新開進というペンネ―ムを初めて使ったのは、「刑事(デカ)」という貸本漫画雑誌のときでした。いろいろな漫画家の短編を掲載して何巻もでている雑誌です。ご存じの方も多いと思いますが、貸本漫画の雑誌には、出崎統監督、りんたろう監督、杉井ギサブロー監督など、アニメ業界に入る前に漫画家を目指していた人たちが多く投稿していました。

僕は、虫プロ時代の同僚で仲がよかった森ちゃん(※森柾氏/漫画家としての名前は真崎守)との付き合いのなかで、「フーテン」などで知られる漫画家の永島慎二さんと知りあいました。そのときに永島さんから、さいとう・たかをさんが劇画というジャンルを確立させようと頑張っているという話を聞いた記憶があります。そうした劇画のはしりの頃にでていた雑誌が「刑事」でした。「刑事」で永島さんの特集が組まれたときに親交のあった僕に「書いてみない?」と誘われ、ダンさん(永島慎二氏の愛称)は素敵な作家ですよという意味あいの記事を書きました。くわしい内容は覚えていませんが、あとで読んだらめちゃめちゃな文章になっているなと恥ずかしく思った記憶があって、こちらは今でもお話したくないぐらいですが……(笑)。
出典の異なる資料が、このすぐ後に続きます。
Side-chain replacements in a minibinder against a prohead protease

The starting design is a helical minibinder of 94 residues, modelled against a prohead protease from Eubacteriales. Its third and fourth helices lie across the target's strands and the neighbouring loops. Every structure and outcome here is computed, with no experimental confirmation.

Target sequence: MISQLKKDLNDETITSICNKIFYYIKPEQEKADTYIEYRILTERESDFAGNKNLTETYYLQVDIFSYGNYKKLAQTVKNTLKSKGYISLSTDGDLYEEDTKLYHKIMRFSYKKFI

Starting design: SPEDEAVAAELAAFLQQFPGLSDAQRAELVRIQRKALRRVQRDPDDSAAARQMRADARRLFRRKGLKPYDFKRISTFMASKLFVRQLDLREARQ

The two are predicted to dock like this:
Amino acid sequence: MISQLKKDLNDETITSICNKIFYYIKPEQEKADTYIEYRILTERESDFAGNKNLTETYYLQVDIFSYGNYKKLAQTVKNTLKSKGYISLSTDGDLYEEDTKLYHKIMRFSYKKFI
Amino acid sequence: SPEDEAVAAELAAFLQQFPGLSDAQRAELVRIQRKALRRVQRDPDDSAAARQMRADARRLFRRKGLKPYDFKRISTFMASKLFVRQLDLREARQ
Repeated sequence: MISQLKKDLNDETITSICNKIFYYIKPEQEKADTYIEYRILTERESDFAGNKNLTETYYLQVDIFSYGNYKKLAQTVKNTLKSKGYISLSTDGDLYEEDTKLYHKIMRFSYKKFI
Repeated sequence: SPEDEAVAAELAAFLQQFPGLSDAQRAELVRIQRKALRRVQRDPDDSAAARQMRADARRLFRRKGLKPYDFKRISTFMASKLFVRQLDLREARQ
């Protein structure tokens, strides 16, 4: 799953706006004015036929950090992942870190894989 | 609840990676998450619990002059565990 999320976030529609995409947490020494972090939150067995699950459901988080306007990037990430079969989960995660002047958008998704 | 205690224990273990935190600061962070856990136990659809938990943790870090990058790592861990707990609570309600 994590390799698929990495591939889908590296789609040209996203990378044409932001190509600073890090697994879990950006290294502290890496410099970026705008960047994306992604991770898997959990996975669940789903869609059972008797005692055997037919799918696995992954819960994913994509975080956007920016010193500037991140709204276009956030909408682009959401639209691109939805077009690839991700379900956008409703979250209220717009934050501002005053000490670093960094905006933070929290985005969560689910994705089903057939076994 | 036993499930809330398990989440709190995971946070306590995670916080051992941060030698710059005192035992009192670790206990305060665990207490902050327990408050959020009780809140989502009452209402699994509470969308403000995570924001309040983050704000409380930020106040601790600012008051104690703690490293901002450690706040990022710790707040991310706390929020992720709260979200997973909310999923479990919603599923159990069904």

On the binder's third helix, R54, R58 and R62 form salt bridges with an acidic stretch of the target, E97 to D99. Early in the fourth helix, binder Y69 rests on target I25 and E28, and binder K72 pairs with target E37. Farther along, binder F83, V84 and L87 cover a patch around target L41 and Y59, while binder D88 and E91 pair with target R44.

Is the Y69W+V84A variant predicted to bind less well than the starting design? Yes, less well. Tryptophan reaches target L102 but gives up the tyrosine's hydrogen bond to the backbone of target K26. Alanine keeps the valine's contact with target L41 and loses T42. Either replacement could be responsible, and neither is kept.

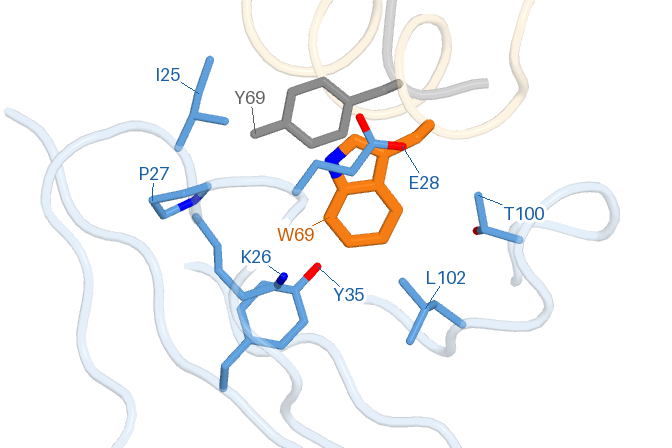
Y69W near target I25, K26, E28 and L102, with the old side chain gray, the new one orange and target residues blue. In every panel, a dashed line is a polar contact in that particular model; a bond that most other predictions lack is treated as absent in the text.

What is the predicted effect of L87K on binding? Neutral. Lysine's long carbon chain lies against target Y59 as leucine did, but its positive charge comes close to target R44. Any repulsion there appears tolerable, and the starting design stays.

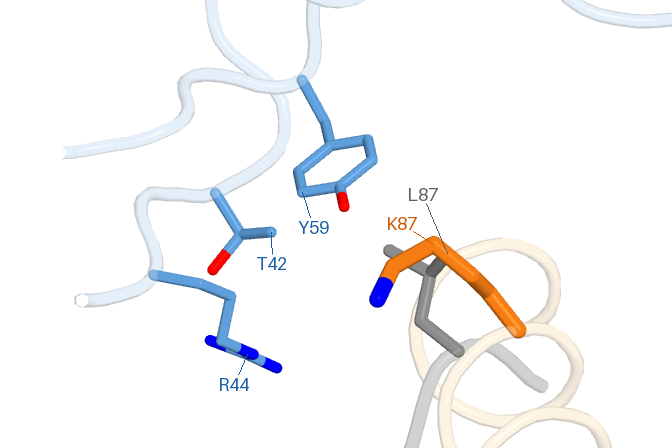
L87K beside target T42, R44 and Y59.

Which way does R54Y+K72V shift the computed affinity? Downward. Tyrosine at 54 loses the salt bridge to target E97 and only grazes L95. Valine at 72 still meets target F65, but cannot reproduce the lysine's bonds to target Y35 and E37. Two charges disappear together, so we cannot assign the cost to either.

OVA「銀河英雄伝説」のときには、本名でいろいろ書かせてもらいました。内容は主に音楽に関してで、このコラムでもお話したことですが、クラシックの大作曲家たちがつくった素晴らしい楽曲の数々が、宇宙を舞台にした「銀英伝」の世界をいろどってくれたというようなことなどを書いたはずです。